This time, it’s war.

Aliens Movie Poster

It is possible, however unlikely, that I could shuffle a deck of cards, lay them face down on a table and, in dealing to you the top five, deliver a royal flush. If I dealt to 649,740 people, the odds are good that at least one of them would get poker’s strongest hand, but to the one who actually got it, it would seem almost miraculous, more than he deserved. The cinematic equivalent of a royal flush is what the Alien trilogy received as first a young Ridley Scott, then a young James Cameron, and finally a young David Fincher were chosen to direct its films (some are occasionally moved to insist that there were four Alien movies. I must ask the good reader to accept my assurance that there was no fourth film; any lingering memories of such a thing are probably due to a bad dream).

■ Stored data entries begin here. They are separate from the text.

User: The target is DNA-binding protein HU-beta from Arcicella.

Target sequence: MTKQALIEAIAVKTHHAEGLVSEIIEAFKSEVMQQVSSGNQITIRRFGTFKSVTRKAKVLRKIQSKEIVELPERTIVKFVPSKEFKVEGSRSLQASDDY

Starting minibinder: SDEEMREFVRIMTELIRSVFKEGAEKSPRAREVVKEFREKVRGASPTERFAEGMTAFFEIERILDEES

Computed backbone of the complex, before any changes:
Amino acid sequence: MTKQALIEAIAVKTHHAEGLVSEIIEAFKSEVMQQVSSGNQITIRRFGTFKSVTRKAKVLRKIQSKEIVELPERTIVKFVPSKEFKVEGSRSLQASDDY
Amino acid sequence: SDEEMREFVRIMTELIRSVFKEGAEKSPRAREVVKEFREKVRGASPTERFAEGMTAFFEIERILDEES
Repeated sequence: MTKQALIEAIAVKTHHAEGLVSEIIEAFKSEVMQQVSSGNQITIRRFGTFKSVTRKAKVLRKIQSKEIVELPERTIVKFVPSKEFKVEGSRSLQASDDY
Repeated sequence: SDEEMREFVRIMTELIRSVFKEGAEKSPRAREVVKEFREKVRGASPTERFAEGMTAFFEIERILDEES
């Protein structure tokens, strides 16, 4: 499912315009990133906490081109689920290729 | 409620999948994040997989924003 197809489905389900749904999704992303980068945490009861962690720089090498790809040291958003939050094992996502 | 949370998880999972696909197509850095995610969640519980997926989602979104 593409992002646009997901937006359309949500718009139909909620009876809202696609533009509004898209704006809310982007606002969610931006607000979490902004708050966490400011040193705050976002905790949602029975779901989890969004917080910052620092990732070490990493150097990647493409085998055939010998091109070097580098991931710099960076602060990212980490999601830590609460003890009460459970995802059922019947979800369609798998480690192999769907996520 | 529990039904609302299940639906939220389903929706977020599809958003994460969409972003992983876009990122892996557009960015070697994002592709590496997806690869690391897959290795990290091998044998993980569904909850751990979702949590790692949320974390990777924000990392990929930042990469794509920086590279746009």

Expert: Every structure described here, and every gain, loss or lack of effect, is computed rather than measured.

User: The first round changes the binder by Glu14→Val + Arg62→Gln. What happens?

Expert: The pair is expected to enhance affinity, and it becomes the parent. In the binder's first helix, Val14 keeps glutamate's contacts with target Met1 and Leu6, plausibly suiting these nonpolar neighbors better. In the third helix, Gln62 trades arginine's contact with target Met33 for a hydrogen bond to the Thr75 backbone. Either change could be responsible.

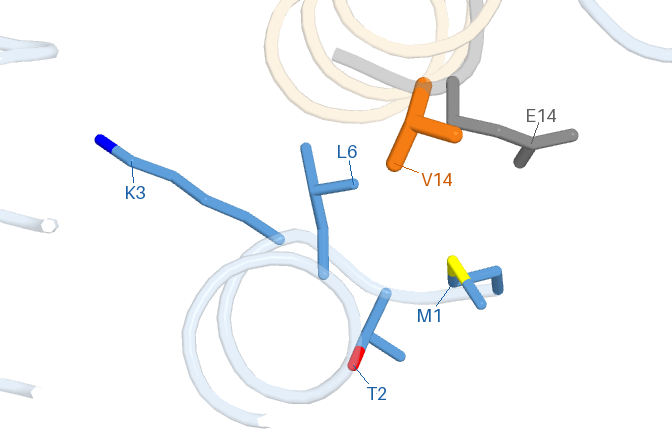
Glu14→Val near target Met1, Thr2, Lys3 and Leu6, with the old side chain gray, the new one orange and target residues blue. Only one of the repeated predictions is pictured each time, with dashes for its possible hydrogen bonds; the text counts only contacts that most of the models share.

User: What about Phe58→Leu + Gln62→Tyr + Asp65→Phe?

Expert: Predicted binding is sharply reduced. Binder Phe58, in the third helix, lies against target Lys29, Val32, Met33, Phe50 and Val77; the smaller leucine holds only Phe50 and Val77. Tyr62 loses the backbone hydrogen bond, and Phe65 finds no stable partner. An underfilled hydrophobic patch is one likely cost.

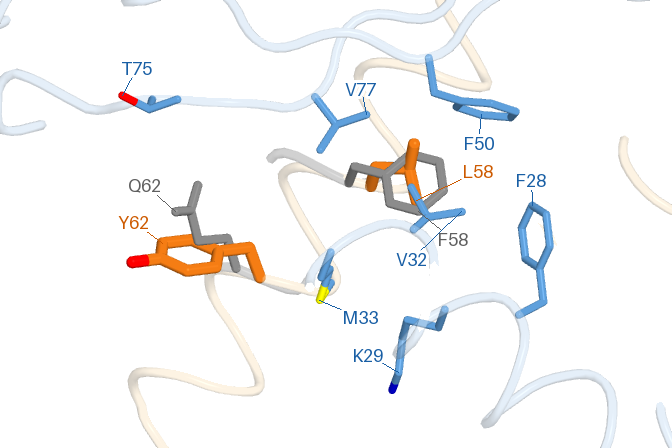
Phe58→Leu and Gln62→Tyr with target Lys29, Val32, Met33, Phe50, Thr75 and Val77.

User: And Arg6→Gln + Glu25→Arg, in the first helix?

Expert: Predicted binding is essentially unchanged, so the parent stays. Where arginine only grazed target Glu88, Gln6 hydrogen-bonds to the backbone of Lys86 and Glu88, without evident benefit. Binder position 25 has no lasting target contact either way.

By all rights, Aliens should have been unremarkable. Following a classic with a classic is next to impossible. Francis Ford Coppola did it, but he followed his own work and brought his same style and vision back to the tale. Aliens would be directed by a Canadian — a near-American! — who was going off a British film that had revolutionized a genre. Although the first installment left unanswered questions, it was not fashioned in such a way that a sequel naturally sprang from its story. For more on what such a situation is likely to produce, the reader may watch the sequels to Psycho and Jaws. If he wishes to explore the top end of the Bell Curve of this particular demographic, he should check out 2010 (The Empire Strikes Back might conceivably be added, but Lucas was still intimately involved with that project and, at any rate, in this reviewer’s humble yet obdurate opinion, Episode V is decidedly inferior to Episode IV).